TASK TO CARRY OUT
Determine how many lines of the material below contain "chains". Report only that figure.

MATERIAL FOR THE TASK
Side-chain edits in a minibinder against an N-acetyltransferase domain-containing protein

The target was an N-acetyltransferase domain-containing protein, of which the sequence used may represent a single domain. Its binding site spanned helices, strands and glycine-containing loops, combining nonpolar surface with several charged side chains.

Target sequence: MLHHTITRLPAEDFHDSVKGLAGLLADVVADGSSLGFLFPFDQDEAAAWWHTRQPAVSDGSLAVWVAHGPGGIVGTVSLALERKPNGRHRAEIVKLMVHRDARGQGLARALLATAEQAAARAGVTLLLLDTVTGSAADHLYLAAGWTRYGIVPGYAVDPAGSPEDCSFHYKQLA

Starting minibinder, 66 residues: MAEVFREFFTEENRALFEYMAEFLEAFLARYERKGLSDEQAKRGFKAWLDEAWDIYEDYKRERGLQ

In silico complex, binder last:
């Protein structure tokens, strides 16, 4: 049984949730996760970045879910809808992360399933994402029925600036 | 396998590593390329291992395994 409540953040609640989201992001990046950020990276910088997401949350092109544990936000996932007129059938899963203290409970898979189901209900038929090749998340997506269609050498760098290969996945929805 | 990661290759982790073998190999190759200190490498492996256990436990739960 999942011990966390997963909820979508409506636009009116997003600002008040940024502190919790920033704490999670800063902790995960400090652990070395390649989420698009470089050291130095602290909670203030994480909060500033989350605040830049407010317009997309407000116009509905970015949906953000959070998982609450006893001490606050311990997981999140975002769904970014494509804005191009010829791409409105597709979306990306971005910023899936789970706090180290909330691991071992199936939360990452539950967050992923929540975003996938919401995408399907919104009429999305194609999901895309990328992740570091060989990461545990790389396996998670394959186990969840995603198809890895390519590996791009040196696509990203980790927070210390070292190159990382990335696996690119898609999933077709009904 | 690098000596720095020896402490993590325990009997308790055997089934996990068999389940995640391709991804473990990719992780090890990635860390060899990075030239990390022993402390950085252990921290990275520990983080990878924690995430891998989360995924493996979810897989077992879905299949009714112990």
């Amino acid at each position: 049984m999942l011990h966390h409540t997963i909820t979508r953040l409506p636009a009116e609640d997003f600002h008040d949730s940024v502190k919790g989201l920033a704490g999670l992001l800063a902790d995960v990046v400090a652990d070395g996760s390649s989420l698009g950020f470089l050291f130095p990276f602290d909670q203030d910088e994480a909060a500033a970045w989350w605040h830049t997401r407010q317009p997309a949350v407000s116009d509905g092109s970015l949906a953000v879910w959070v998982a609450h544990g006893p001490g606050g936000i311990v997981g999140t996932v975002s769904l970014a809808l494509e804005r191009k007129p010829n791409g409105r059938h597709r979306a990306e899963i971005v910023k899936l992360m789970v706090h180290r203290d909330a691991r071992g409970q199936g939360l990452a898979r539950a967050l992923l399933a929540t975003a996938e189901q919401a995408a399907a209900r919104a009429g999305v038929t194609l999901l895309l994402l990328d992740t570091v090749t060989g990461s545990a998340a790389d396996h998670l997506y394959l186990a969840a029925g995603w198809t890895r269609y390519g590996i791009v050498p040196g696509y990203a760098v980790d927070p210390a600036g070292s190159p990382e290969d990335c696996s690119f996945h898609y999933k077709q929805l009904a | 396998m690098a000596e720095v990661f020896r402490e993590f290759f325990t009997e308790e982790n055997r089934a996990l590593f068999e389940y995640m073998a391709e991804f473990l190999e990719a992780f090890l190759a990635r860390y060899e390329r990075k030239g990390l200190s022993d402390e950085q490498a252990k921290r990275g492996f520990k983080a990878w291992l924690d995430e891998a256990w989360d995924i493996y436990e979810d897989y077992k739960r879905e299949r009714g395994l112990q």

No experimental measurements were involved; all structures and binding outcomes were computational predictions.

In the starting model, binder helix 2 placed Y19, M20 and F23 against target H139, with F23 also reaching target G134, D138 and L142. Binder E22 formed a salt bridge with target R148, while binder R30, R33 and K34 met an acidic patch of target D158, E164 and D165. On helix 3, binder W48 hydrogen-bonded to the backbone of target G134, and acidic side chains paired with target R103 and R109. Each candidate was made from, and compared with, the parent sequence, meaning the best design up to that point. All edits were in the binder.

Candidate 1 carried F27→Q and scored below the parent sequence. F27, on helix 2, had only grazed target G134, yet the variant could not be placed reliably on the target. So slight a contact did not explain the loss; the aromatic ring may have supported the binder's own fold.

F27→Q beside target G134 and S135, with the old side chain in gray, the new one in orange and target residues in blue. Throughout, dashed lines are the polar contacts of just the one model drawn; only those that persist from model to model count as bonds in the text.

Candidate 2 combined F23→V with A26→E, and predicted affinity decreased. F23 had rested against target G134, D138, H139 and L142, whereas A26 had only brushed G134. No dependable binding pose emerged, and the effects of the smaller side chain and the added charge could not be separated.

WRITTEN SOLUTION
2